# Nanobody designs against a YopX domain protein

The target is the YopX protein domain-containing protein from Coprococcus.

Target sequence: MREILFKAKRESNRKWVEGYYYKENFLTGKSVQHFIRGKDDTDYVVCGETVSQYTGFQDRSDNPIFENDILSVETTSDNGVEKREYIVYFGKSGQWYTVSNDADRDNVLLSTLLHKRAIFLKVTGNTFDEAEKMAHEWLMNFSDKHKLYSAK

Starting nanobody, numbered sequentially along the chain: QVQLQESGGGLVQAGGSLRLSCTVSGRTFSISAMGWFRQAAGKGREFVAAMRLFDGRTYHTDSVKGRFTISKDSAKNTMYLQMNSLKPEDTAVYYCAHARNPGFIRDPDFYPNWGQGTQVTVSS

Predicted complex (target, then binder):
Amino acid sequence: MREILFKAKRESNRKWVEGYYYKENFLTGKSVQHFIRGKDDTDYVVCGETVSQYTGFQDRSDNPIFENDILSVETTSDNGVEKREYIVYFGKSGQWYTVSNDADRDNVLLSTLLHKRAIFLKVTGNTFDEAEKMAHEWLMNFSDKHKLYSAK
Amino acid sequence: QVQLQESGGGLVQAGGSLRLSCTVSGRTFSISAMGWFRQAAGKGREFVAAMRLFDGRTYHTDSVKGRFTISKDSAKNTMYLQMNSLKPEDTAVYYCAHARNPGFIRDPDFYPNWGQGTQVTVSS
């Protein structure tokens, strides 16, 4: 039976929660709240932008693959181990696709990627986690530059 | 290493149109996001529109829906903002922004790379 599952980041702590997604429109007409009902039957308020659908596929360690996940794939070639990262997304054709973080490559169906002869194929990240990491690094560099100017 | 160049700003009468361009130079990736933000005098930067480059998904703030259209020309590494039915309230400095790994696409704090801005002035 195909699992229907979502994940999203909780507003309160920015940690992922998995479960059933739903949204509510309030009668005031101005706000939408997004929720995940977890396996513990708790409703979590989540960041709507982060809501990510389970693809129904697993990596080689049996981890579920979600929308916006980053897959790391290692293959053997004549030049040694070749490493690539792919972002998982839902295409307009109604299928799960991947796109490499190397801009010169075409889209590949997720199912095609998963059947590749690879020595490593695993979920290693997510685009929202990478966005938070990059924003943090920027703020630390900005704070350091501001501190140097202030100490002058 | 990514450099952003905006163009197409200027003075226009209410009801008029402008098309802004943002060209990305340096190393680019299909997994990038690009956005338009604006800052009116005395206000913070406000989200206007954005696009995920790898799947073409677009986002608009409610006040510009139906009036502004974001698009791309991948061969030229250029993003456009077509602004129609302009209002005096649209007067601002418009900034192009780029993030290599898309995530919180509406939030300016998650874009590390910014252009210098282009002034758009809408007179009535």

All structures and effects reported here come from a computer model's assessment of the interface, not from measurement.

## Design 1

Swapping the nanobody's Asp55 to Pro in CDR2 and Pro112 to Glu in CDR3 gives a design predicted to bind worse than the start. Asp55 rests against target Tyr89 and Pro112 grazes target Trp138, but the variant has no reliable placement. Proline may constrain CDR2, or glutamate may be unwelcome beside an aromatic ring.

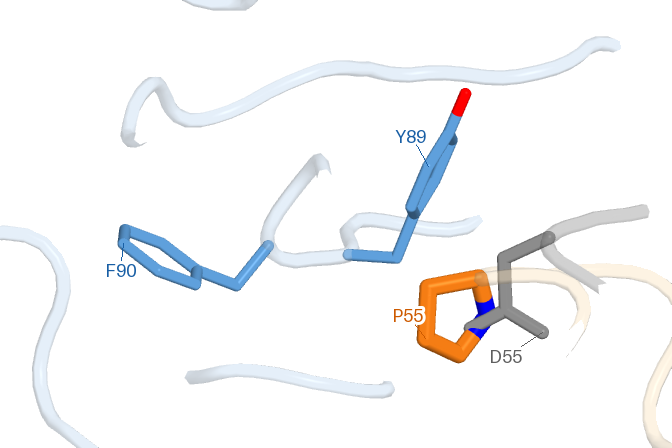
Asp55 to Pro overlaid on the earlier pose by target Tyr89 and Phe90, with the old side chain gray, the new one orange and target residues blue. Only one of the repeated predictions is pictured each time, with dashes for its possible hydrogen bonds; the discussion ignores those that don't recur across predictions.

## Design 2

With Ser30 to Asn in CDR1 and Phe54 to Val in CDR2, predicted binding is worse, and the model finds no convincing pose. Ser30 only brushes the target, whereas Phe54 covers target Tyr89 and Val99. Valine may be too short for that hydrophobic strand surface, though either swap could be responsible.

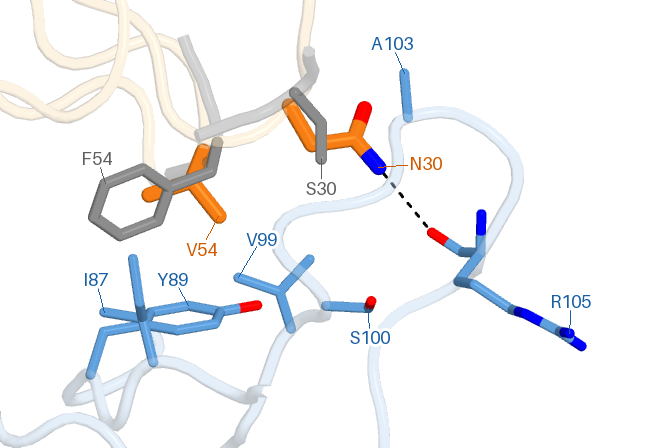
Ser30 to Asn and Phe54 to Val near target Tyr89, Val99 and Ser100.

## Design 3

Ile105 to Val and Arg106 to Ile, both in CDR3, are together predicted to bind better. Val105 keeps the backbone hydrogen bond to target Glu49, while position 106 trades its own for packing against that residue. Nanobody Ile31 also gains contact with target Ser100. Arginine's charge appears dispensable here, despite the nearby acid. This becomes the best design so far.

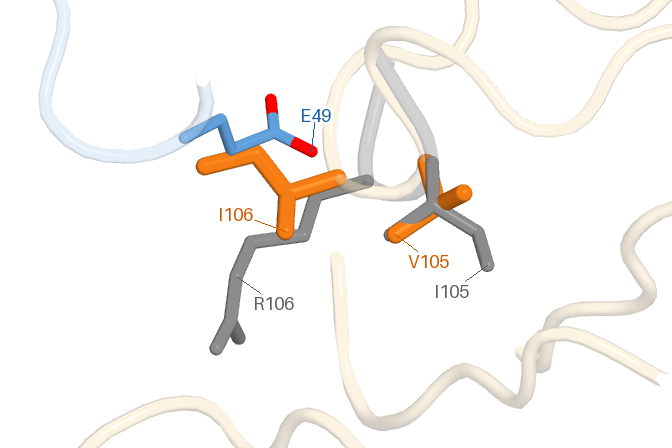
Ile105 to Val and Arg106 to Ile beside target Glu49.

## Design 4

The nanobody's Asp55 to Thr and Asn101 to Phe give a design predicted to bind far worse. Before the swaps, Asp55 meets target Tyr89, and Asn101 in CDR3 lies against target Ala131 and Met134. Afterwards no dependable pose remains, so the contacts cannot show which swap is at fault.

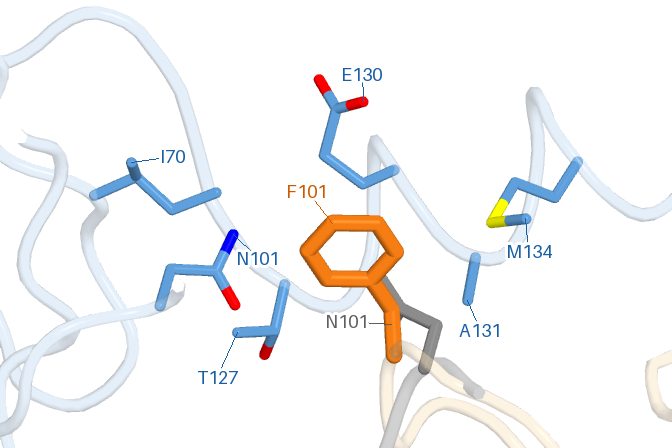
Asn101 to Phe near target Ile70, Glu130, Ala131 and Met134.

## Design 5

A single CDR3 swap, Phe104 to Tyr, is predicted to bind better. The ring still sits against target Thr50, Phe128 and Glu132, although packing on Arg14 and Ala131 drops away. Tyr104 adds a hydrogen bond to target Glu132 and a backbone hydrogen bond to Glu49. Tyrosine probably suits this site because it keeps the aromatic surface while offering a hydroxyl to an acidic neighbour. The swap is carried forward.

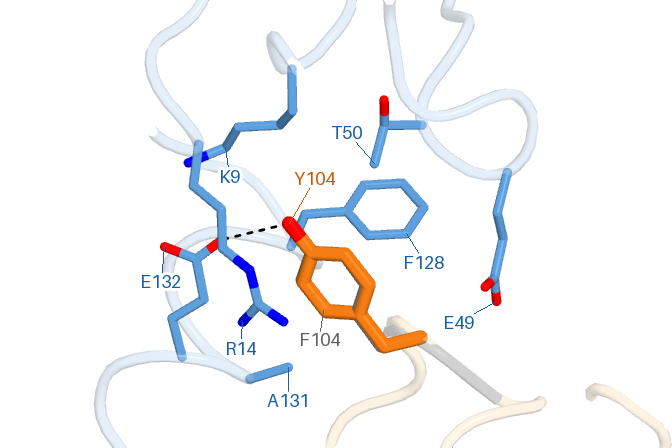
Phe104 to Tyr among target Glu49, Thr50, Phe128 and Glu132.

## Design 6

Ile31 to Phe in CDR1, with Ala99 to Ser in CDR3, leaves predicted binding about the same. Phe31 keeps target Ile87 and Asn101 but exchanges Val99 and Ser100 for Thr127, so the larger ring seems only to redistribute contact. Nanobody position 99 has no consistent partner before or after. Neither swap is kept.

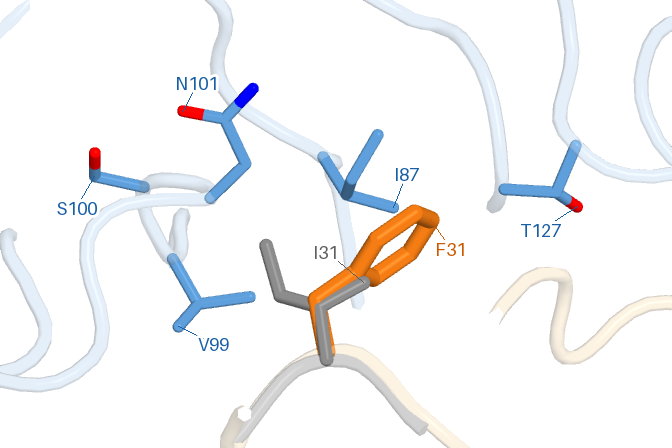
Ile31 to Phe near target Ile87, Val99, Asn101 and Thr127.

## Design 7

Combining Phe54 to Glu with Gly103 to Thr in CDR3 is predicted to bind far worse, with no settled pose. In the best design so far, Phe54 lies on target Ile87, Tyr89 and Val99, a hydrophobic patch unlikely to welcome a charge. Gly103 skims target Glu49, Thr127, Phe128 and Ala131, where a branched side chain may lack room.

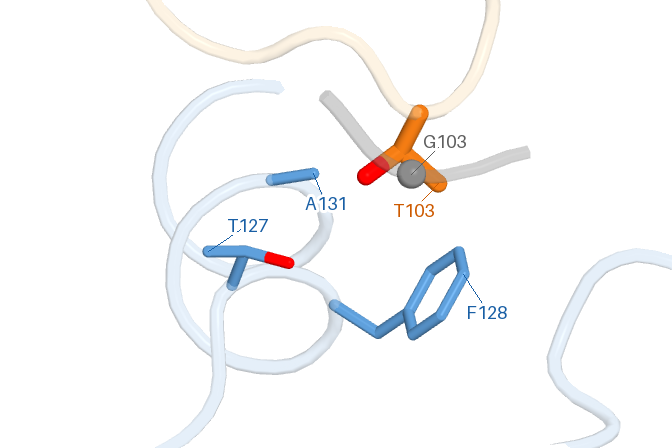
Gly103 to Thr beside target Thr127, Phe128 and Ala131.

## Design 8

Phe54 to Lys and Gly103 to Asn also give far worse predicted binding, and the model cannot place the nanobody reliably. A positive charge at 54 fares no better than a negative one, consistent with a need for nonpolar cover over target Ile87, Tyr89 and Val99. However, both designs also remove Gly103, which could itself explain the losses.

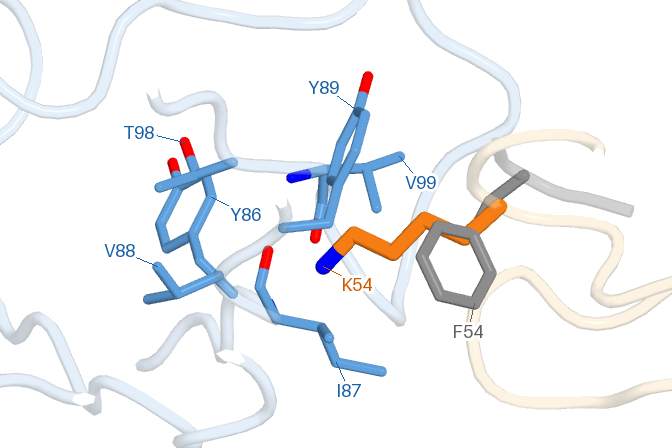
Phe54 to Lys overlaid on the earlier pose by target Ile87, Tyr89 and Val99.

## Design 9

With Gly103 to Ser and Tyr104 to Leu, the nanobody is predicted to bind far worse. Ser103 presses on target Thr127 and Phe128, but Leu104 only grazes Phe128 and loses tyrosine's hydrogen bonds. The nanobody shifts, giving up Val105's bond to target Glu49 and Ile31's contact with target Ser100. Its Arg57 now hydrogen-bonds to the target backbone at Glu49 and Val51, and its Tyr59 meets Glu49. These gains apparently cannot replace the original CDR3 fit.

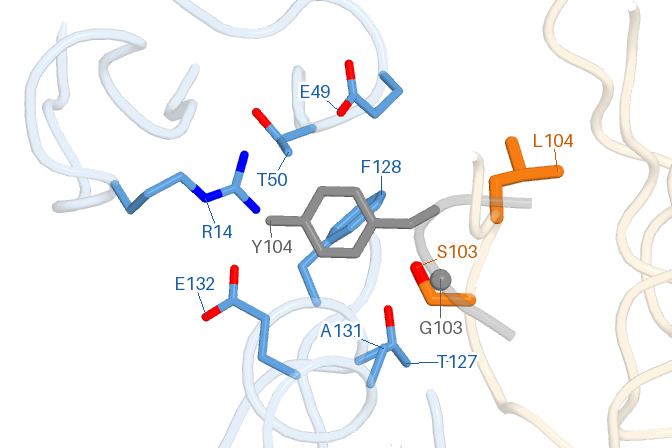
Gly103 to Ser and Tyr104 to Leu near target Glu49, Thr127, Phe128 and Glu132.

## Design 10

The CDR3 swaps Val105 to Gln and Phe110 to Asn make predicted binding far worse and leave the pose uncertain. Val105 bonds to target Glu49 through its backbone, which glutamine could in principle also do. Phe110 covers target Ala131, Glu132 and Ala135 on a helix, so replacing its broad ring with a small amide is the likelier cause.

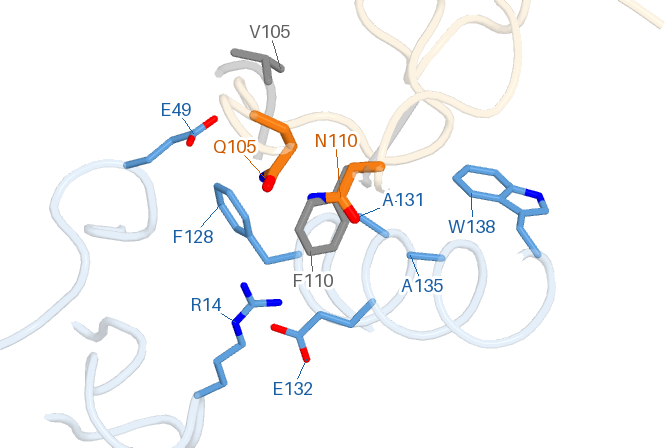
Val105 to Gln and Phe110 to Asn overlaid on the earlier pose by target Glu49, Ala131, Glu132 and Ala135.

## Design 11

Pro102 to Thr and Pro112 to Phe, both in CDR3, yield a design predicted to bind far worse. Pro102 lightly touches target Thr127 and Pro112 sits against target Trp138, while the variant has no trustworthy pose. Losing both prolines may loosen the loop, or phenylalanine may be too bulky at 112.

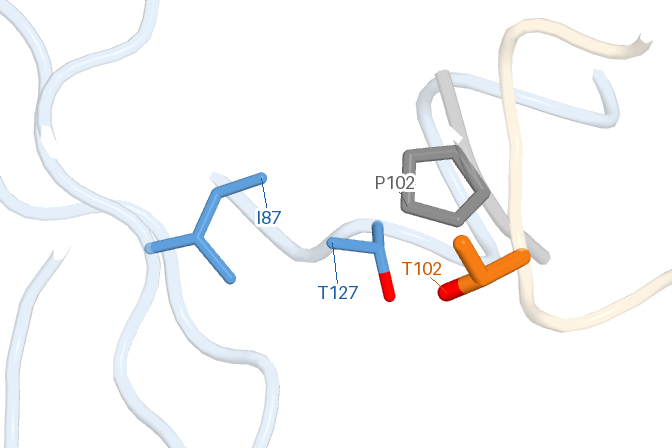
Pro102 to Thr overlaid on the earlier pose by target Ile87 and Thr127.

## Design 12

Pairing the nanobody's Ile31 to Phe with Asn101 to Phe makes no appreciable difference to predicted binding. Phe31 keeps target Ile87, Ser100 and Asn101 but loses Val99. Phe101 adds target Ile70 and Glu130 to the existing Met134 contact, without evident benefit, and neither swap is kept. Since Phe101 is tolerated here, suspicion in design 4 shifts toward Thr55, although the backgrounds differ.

++++++

» ASSIGNMENT
Without any of its images, the data above should be returned exactly.

» ANSWER TO THE EXERCISE
# Nanobody designs against a YopX domain protein

The target is the YopX protein domain-containing protein from Coprococcus.

Target sequence: MREILFKAKRESNRKWVEGYYYKENFLTGKSVQHFIRGKDDTDYVVCGETVSQYTGFQDRSDNPIFENDILSVETTSDNGVEKREYIVYFGKSGQWYTVSNDADRDNVLLSTLLHKRAIFLKVTGNTFDEAEKMAHEWLMNFSDKHKLYSAK

Starting nanobody, numbered sequentially along the chain: QVQLQESGGGLVQAGGSLRLSCTVSGRTFSISAMGWFRQAAGKGREFVAAMRLFDGRTYHTDSVKGRFTISKDSAKNTMYLQMNSLKPEDTAVYYCAHARNPGFIRDPDFYPNWGQGTQVTVSS

Predicted complex (target, then binder):
Amino acid sequence: MREILFKAKRESNRKWVEGYYYKENFLTGKSVQHFIRGKDDTDYVVCGETVSQYTGFQDRSDNPIFENDILSVETTSDNGVEKREYIVYFGKSGQWYTVSNDADRDNVLLSTLLHKRAIFLKVTGNTFDEAEKMAHEWLMNFSDKHKLYSAK
Amino acid sequence: QVQLQESGGGLVQAGGSLRLSCTVSGRTFSISAMGWFRQAAGKGREFVAAMRLFDGRTYHTDSVKGRFTISKDSAKNTMYLQMNSLKPEDTAVYYCAHARNPGFIRDPDFYPNWGQGTQVTVSS
């Protein structure tokens, strides 16, 4: 039976929660709240932008693959181990696709990627986690530059 | 290493149109996001529109829906903002922004790379 599952980041702590997604429109007409009902039957308020659908596929360690996940794939070639990262997304054709973080490559169906002869194929990240990491690094560099100017 | 160049700003009468361009130079990736933000005098930067480059998904703030259209020309590494039915309230400095790994696409704090801005002035 195909699992229907979502994940999203909780507003309160920015940690992922998995479960059933739903949204509510309030009668005031101005706000939408997004929720995940977890396996513990708790409703979590989540960041709507982060809501990510389970693809129904697993990596080689049996981890579920979600929308916006980053897959790391290692293959053997004549030049040694070749490493690539792919972002998982839902295409307009109604299928799960991947796109490499190397801009010169075409889209590949997720199912095609998963059947590749690879020595490593695993979920290693997510685009929202990478966005938070990059924003943090920027703020630390900005704070350091501001501190140097202030100490002058 | 990514450099952003905006163009197409200027003075226009209410009801008029402008098309802004943002060209990305340096190393680019299909997994990038690009956005338009604006800052009116005395206000913070406000989200206007954005696009995920790898799947073409677009986002608009409610006040510009139906009036502004974001698009791309991948061969030229250029993003456009077509602004129609302009209002005096649209007067601002418009900034192009780029993030290599898309995530919180509406939030300016998650874009590390910014252009210098282009002034758009809408007179009535």

All structures and effects reported here come from a computer model's assessment of the interface, not from measurement.

## Design 1

Swapping the nanobody's Asp55 to Pro in CDR2 and Pro112 to Glu in CDR3 gives a design predicted to bind worse than the start. Asp55 rests against target Tyr89 and Pro112 grazes target Trp138, but the variant has no reliable placement. Proline may constrain CDR2, or glutamate may be unwelcome beside an aromatic ring.

Asp55 to Pro overlaid on the earlier pose by target Tyr89 and Phe90, with the old side chain gray, the new one orange and target residues blue. Only one of the repeated predictions is pictured each time, with dashes for its possible hydrogen bonds; the discussion ignores those that don't recur across predictions.

## Design 2

With Ser30 to Asn in CDR1 and Phe54 to Val in CDR2, predicted binding is worse, and the model finds no convincing pose. Ser30 only brushes the target, whereas Phe54 covers target Tyr89 and Val99. Valine may be too short for that hydrophobic strand surface, though either swap could be responsible.

Ser30 to Asn and Phe54 to Val near target Tyr89, Val99 and Ser100.

## Design 3

Ile105 to Val and Arg106 to Ile, both in CDR3, are together predicted to bind better. Val105 keeps the backbone hydrogen bond to target Glu49, while position 106 trades its own for packing against that residue. Nanobody Ile31 also gains contact with target Ser100. Arginine's charge appears dispensable here, despite the nearby acid. This becomes the best design so far.

Ile105 to Val and Arg106 to Ile beside target Glu49.

## Design 4

The nanobody's Asp55 to Thr and Asn101 to Phe give a design predicted to bind far worse. Before the swaps, Asp55 meets target Tyr89, and Asn101 in CDR3 lies against target Ala131 and Met134. Afterwards no dependable pose remains, so the contacts cannot show which swap is at fault.

Asn101 to Phe near target Ile70, Glu130, Ala131 and Met134.

## Design 5

A single CDR3 swap, Phe104 to Tyr, is predicted to bind better. The ring still sits against target Thr50, Phe128 and Glu132, although packing on Arg14 and Ala131 drops away. Tyr104 adds a hydrogen bond to target Glu132 and a backbone hydrogen bond to Glu49. Tyrosine probably suits this site because it keeps the aromatic surface while offering a hydroxyl to an acidic neighbour. The swap is carried forward.

Phe104 to Tyr among target Glu49, Thr50, Phe128 and Glu132.

## Design 6

Ile31 to Phe in CDR1, with Ala99 to Ser in CDR3, leaves predicted binding about the same. Phe31 keeps target Ile87 and Asn101 but exchanges Val99 and Ser100 for Thr127, so the larger ring seems only to redistribute contact. Nanobody position 99 has no consistent partner before or after. Neither swap is kept.

Ile31 to Phe near target Ile87, Val99, Asn101 and Thr127.

## Design 7

Combining Phe54 to Glu with Gly103 to Thr in CDR3 is predicted to bind far worse, with no settled pose. In the best design so far, Phe54 lies on target Ile87, Tyr89 and Val99, a hydrophobic patch unlikely to welcome a charge. Gly103 skims target Glu49, Thr127, Phe128 and Ala131, where a branched side chain may lack room.

Gly103 to Thr beside target Thr127, Phe128 and Ala131.

## Design 8

Phe54 to Lys and Gly103 to Asn also give far worse predicted binding, and the model cannot place the nanobody reliably. A positive charge at 54 fares no better than a negative one, consistent with a need for nonpolar cover over target Ile87, Tyr89 and Val99. However, both designs also remove Gly103, which could itself explain the losses.

Phe54 to Lys overlaid on the earlier pose by target Ile87, Tyr89 and Val99.

## Design 9

With Gly103 to Ser and Tyr104 to Leu, the nanobody is predicted to bind far worse. Ser103 presses on target Thr127 and Phe128, but Leu104 only grazes Phe128 and loses tyrosine's hydrogen bonds. The nanobody shifts, giving up Val105's bond to target Glu49 and Ile31's contact with target Ser100. Its Arg57 now hydrogen-bonds to the target backbone at Glu49 and Val51, and its Tyr59 meets Glu49. These gains apparently cannot replace the original CDR3 fit.

Gly103 to Ser and Tyr104 to Leu near target Glu49, Thr127, Phe128 and Glu132.

## Design 10

The CDR3 swaps Val105 to Gln and Phe110 to Asn make predicted binding far worse and leave the pose uncertain. Val105 bonds to target Glu49 through its backbone, which glutamine could in principle also do. Phe110 covers target Ala131, Glu132 and Ala135 on a helix, so replacing its broad ring with a small amide is the likelier cause.

Val105 to Gln and Phe110 to Asn overlaid on the earlier pose by target Glu49, Ala131, Glu132 and Ala135.

## Design 11

Pro102 to Thr and Pro112 to Phe, both in CDR3, yield a design predicted to bind far worse. Pro102 lightly touches target Thr127 and Pro112 sits against target Trp138, while the variant has no trustworthy pose. Losing both prolines may loosen the loop, or phenylalanine may be too bulky at 112.

Pro102 to Thr overlaid on the earlier pose by target Ile87 and Thr127.

## Design 12

Pairing the nanobody's Ile31 to Phe with Asn101 to Phe makes no appreciable difference to predicted binding. Phe31 keeps target Ile87, Ser100 and Asn101 but loses Val99. Phe101 adds target Ile70 and Glu130 to the existing Met134 contact, without evident benefit, and neither swap is kept. Since Phe101 is tolerated here, suspicion in design 4 shifts toward Thr55, although the backgrounds differ.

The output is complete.